What is negative equity: it means the amount you would still be owing after you sell the property and pay off your mortgage. For example, if you bought a house for 600,000 and you borrowed 500,000, which meant that you paid 100,000 as downpayment. Now the house is only worth 450,000 hence your negative equity would be 500,000 - 450,000 = 50,000. Negative equity is 50,000 but in actuality you have already lost 100,000 (downpayment) + 50,000 = 150,000 (not including the many monthly payments may have already made on the property).
HKMA chief executive Joseph Yam Chi-kwong said the increase was anticipated and that it will continue. "But I don't expect the situation will be as bad as in 1998 to 2003. Property prices are tending to remain stable at a certain level," he said.
While the developments are to be expected, what is more important is to see the negative equity figure as a benchmark as a severity of the recession. We must remember that Hong Kong saw a peak of 105,697 negative equity cases in June 2003 amid the SARS outbreak. So 11,000 is still very acceptable. But the the flip side is that the number in negative equity will rise exponentially and very swiftly if property prices were to slide in greater quantum for the next 6 months. Possibly another 10% slide in price would bring the negative equity figures close to the 2003 SARS level.

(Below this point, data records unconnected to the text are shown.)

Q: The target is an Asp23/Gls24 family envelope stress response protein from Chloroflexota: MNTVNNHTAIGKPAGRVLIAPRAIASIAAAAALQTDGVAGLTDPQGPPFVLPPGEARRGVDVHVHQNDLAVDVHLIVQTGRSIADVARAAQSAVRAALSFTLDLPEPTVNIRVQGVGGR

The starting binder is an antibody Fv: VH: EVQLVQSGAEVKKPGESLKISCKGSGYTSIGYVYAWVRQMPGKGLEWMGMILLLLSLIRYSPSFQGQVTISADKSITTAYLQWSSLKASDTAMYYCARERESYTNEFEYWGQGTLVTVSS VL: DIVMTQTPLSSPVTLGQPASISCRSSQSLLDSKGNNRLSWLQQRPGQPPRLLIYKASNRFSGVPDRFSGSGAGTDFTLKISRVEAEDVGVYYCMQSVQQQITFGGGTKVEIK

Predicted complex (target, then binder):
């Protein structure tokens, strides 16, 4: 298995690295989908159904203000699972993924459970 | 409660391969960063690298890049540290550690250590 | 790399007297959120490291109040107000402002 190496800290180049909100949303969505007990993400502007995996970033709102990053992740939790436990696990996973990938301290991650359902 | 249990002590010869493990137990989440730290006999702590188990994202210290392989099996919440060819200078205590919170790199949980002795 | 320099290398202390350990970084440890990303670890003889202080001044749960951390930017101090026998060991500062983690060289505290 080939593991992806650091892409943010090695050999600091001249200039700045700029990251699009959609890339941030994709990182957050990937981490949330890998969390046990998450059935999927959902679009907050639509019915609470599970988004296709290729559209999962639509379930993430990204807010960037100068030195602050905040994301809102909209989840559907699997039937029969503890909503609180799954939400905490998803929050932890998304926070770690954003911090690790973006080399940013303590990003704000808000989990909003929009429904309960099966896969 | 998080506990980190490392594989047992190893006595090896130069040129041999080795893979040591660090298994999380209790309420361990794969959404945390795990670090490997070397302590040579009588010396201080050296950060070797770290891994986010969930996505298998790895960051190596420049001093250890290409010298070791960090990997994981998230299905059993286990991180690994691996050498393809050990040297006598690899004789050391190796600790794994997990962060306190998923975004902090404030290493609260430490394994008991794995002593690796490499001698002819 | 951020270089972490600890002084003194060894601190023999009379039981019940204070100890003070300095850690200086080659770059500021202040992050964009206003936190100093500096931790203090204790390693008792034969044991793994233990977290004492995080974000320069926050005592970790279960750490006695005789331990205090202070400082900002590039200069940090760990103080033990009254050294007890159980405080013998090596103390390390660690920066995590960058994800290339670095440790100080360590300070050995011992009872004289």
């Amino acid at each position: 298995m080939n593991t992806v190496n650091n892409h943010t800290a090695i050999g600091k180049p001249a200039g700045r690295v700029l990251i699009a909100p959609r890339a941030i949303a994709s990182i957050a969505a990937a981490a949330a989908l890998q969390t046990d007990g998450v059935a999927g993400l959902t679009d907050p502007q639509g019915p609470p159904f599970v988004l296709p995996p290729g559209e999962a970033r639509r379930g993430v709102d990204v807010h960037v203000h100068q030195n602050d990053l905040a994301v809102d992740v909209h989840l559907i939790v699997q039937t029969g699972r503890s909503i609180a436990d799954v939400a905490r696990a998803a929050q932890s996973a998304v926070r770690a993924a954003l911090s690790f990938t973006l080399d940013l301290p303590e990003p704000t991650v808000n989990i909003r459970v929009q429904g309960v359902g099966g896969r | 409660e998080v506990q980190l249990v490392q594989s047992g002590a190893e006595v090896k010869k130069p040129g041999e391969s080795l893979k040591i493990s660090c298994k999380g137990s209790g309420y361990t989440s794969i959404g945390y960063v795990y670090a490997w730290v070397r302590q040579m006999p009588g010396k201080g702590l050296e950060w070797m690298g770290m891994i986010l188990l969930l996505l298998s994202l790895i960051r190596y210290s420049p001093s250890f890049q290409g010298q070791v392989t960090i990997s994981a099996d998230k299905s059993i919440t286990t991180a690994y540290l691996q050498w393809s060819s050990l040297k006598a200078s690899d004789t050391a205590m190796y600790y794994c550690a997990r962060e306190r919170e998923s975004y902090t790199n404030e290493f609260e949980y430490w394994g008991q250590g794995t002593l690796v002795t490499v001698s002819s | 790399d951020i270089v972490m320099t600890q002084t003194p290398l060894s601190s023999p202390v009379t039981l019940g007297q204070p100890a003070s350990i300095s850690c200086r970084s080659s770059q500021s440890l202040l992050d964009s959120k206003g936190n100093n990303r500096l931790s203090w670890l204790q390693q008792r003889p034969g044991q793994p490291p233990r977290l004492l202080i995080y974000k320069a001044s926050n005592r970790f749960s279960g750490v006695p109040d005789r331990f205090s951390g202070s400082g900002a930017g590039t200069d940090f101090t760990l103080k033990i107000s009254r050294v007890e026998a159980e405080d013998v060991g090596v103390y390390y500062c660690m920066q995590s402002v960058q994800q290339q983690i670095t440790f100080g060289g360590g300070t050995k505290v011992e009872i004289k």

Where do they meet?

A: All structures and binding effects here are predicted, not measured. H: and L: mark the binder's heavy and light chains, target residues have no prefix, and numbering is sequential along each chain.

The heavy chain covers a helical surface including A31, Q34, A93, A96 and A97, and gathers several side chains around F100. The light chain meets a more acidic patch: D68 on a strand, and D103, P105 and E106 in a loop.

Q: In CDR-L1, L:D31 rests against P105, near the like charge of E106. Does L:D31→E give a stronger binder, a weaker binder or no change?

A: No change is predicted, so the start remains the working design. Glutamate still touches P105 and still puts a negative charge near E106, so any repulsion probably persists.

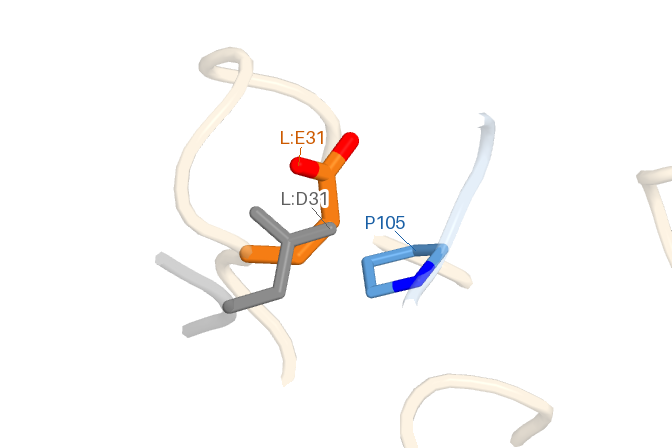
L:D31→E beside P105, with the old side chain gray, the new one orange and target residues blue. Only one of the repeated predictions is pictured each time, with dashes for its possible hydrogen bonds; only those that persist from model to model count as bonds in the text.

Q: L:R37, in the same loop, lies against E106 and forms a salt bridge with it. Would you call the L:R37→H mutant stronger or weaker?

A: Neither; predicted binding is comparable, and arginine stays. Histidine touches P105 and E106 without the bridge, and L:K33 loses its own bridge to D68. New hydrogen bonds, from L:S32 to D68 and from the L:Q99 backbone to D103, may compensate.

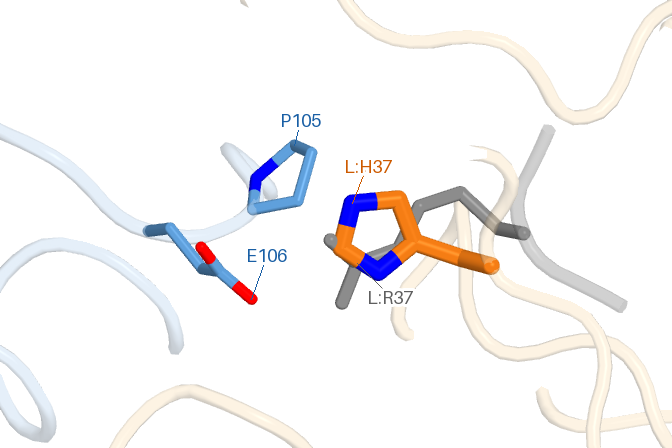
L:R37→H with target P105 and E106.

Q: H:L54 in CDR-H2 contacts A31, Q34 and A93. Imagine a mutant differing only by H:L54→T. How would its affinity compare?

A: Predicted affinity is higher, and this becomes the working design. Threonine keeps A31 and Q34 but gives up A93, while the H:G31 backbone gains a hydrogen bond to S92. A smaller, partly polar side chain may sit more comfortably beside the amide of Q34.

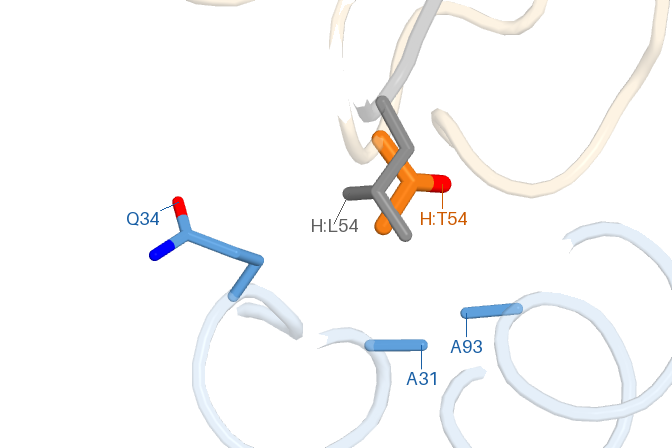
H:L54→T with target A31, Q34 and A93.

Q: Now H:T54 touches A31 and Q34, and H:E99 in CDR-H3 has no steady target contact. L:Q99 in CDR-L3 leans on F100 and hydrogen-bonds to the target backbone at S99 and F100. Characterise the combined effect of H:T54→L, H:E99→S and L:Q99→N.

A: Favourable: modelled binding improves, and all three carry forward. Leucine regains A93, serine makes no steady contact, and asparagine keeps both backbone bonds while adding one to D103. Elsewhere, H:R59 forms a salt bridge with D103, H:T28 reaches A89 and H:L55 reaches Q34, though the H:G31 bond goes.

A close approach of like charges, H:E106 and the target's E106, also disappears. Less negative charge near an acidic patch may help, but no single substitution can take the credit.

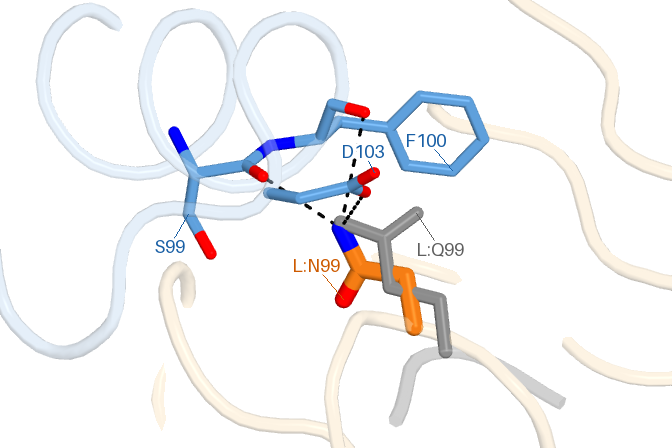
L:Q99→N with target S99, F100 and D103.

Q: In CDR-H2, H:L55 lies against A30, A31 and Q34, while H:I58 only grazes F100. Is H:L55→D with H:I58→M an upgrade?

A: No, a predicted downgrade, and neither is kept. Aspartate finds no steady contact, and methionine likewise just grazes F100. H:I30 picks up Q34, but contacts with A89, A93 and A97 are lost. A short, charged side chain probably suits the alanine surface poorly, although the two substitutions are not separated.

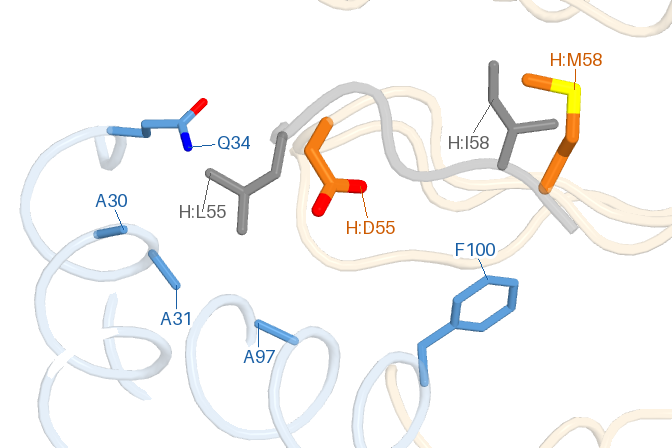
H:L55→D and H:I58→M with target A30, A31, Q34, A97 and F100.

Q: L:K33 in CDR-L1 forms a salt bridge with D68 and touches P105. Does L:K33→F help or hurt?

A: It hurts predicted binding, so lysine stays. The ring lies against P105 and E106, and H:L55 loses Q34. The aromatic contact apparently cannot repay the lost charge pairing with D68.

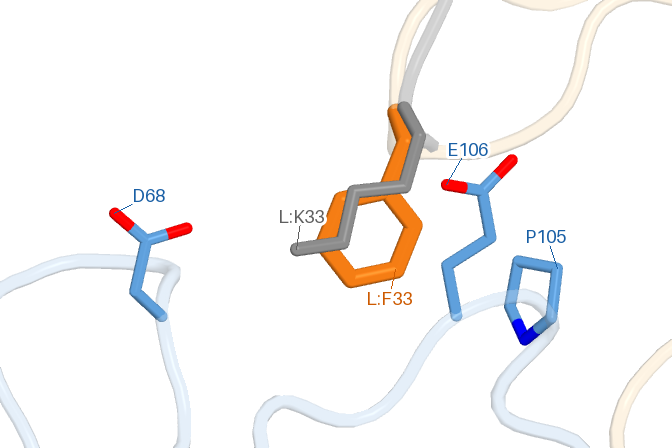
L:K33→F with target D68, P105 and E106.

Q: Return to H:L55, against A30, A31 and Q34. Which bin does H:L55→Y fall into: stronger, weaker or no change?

Pan Asian Mortgage Advisory economist Alvin Ho predicts the number of negative-equity homeowners will increase to more than 20,000 this year if property prices continue to decline. Real estate prices in the secondary market dropped 20 percent to an average of HK$3,410 per square foot in the fourth quarter from last year's peak of HK$4,251 psf, according to Midland Realty. The HKMA said the aggregate value of mortgages in negative equity rose 313 percent to HK$24.8 billion in the fourth quarter from the previous quarter. The unsecured portion of these loans rose to HK$2.7 billion. The loan-to- value ratio of the loans increased to 112 percent from 107 percent. The three-month delinquency ratio of negative equity mortgages fell to 0.05 percent from 0.08 percent.

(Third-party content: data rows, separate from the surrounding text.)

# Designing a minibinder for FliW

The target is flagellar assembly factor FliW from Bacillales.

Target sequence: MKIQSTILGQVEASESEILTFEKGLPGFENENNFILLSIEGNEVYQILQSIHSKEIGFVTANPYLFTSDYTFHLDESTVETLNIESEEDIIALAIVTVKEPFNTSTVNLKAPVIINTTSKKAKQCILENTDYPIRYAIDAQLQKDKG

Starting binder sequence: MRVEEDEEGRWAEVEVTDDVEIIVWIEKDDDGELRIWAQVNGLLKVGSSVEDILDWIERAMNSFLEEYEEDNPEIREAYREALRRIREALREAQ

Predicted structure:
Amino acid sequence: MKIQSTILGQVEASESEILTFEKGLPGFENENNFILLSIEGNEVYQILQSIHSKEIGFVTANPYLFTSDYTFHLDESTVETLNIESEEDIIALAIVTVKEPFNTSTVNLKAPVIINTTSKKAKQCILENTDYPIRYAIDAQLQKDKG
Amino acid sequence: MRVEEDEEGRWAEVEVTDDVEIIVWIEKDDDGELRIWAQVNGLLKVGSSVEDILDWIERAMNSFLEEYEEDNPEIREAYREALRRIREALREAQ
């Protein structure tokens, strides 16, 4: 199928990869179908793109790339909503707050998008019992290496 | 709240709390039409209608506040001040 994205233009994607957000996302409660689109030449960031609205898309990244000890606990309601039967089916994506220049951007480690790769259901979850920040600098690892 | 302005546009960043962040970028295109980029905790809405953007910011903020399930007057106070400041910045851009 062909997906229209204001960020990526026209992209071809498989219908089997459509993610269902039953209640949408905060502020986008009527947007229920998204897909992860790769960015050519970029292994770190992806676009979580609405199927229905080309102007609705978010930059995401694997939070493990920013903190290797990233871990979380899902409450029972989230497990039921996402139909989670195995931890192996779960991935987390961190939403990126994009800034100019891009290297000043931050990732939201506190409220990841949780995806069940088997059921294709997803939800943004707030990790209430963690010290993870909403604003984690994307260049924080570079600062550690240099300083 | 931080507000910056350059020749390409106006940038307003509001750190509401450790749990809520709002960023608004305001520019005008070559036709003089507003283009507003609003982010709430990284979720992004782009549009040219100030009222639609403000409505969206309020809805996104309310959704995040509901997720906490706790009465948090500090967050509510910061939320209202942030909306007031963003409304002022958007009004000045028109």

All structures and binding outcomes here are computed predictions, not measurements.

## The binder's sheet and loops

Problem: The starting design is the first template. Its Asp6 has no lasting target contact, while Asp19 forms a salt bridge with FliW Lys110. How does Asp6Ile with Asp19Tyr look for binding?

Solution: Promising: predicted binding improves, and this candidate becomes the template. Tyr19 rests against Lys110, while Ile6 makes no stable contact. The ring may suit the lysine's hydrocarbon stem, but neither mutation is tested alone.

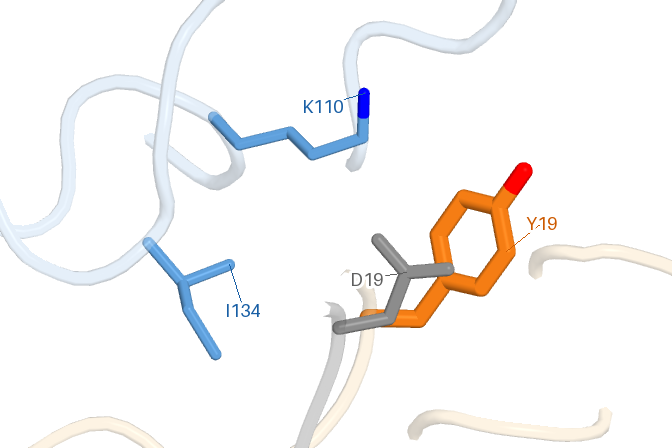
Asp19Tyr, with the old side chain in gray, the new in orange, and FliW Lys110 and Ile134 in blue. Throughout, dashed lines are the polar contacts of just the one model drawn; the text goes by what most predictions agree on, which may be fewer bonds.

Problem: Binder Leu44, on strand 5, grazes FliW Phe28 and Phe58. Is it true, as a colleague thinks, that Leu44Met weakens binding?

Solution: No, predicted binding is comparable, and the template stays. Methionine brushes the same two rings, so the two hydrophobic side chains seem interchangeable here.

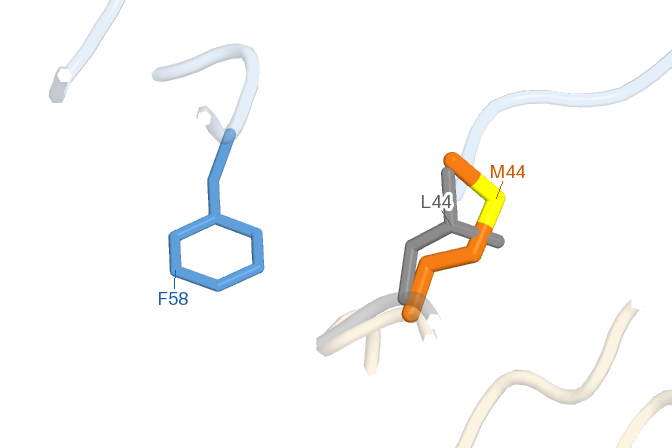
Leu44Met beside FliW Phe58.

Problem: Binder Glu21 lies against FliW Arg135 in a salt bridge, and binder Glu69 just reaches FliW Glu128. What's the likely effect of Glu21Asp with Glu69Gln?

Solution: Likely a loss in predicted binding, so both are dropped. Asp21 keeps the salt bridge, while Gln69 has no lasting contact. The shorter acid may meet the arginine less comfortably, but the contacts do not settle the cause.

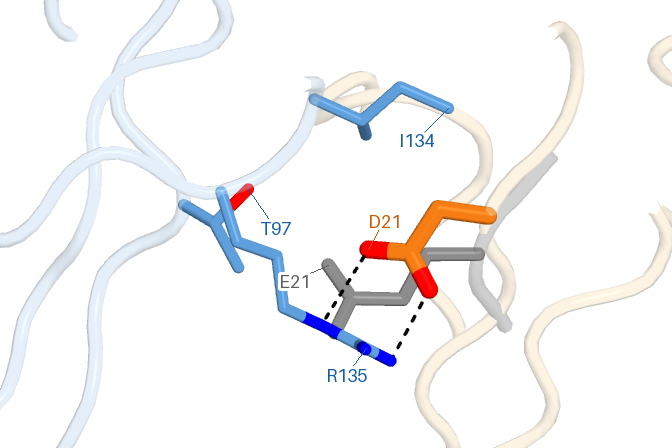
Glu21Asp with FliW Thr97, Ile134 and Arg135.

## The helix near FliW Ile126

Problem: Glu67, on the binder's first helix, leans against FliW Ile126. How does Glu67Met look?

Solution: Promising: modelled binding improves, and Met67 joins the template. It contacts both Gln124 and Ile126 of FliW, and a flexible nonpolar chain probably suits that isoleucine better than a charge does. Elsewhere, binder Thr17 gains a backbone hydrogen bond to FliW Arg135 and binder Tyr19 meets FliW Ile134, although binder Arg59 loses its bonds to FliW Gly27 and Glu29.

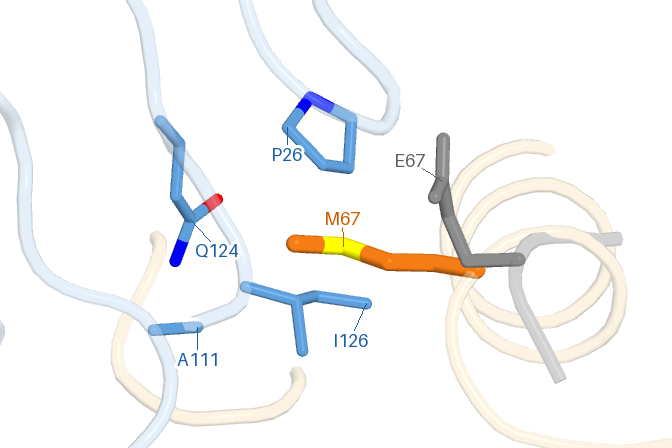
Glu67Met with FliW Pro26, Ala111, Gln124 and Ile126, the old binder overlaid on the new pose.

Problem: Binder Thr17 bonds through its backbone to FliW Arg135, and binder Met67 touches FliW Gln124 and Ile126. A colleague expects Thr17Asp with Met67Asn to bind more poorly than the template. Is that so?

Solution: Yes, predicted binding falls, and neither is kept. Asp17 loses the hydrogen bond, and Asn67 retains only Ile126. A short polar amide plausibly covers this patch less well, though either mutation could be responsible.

Meanwhile, Yam said companies in Hong Kong have more than HK$100 billion in syndicated loans that are due to expire this year. The HKMA will take appropriate action and "the government should keep an open mind" to help financing, he said. "Foreign banks based in Europe and America may have to handle their own problems at headquarters by deleveraging. Their foreign business will then be affected." However, Chinese University associate finance professor Raymond So Wai-man warned that the government will come "under great pressure if it helps companies refinance debt."

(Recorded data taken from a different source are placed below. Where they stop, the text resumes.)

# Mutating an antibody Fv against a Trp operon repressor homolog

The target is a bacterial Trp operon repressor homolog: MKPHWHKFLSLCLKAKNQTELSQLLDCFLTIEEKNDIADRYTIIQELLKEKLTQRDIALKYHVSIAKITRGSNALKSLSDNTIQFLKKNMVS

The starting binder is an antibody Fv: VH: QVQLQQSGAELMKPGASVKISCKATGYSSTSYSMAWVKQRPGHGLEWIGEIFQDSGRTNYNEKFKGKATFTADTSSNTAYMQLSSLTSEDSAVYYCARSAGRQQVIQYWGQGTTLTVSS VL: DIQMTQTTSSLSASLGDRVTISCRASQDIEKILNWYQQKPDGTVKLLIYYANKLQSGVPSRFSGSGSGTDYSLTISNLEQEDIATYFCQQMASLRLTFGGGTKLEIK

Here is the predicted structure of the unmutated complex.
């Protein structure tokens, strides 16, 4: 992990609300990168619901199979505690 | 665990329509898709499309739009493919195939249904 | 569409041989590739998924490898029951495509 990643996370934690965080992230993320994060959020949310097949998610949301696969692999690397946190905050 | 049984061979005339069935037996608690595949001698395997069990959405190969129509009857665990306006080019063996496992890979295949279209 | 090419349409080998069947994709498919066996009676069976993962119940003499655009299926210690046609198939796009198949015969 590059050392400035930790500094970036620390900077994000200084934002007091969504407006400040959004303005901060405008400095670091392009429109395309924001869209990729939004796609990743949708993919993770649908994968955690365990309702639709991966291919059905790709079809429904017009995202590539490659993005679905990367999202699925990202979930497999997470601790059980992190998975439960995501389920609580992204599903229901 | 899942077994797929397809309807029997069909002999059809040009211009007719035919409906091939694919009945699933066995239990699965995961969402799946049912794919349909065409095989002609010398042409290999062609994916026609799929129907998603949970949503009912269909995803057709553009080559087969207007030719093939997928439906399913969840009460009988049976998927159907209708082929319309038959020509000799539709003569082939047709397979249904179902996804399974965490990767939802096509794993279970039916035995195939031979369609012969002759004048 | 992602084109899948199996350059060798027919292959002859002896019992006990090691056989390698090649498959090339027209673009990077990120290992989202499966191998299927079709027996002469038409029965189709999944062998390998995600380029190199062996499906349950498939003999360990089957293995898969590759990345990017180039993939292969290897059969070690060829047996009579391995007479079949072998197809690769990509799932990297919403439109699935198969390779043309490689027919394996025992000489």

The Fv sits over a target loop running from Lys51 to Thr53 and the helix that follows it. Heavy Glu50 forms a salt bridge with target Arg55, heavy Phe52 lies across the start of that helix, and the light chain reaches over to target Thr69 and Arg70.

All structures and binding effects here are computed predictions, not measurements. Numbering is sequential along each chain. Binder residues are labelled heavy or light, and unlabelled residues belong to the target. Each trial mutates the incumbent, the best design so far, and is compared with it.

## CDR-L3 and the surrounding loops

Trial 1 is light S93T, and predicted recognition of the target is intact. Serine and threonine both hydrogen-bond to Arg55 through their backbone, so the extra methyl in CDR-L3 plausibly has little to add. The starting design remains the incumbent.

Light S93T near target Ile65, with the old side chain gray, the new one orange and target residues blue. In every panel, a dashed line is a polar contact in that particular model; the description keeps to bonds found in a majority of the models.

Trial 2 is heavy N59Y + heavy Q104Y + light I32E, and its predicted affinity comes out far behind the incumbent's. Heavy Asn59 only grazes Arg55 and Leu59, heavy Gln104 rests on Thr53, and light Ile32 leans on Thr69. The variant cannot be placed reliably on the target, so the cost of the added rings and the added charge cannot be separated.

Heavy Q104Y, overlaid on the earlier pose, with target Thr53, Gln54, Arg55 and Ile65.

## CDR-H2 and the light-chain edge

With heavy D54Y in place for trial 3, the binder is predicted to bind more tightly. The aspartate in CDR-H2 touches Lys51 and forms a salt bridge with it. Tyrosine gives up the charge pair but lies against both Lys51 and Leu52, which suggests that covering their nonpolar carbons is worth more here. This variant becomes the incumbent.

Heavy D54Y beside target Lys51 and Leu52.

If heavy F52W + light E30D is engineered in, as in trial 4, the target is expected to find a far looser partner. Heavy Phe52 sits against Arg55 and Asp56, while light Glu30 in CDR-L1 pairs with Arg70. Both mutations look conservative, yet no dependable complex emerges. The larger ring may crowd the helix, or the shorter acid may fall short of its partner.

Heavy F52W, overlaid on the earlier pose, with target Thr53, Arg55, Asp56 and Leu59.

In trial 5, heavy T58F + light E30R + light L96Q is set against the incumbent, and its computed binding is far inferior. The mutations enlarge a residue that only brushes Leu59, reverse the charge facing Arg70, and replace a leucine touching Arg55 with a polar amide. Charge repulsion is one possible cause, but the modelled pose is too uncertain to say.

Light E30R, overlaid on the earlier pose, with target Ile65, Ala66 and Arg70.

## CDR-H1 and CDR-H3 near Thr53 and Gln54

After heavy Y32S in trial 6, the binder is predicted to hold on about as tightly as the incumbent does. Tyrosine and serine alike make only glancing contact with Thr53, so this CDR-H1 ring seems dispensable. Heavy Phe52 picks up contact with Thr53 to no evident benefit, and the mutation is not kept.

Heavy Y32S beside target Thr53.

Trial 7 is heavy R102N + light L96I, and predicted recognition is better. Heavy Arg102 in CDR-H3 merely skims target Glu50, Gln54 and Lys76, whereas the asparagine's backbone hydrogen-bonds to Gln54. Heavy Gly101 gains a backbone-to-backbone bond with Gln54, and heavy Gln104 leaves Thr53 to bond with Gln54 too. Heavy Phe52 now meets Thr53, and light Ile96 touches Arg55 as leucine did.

Yam said there is a risk that protectionism could spread from trade to finance. As an example, countries are no longer buying US Treasury bonds. The HKMA intends to cancel its temporary provision of additional funds to banks at the end of March but will review the facility at that time to decide if it needs to be extended.
Amidst all the planning and forecasting, HK should remember that its monetary policy, property price and hence stock market are tied to their currency peg. The USD has been injected with a huge array of new "fundamentals" over the last 6 months - HKMA should really reconsider the HK dolar peg because the "integrity, outlook and volatility of the USD" going forward will be more like a horror movie. You cannot have your currency tied to highly risky, highly indefensible monetary expansionary policies somewhere else... the USD by virtue of their actions over the last 6 months have basically sentenced the dollar to a long drawn out period of weakness and losing stature as a reserve currency.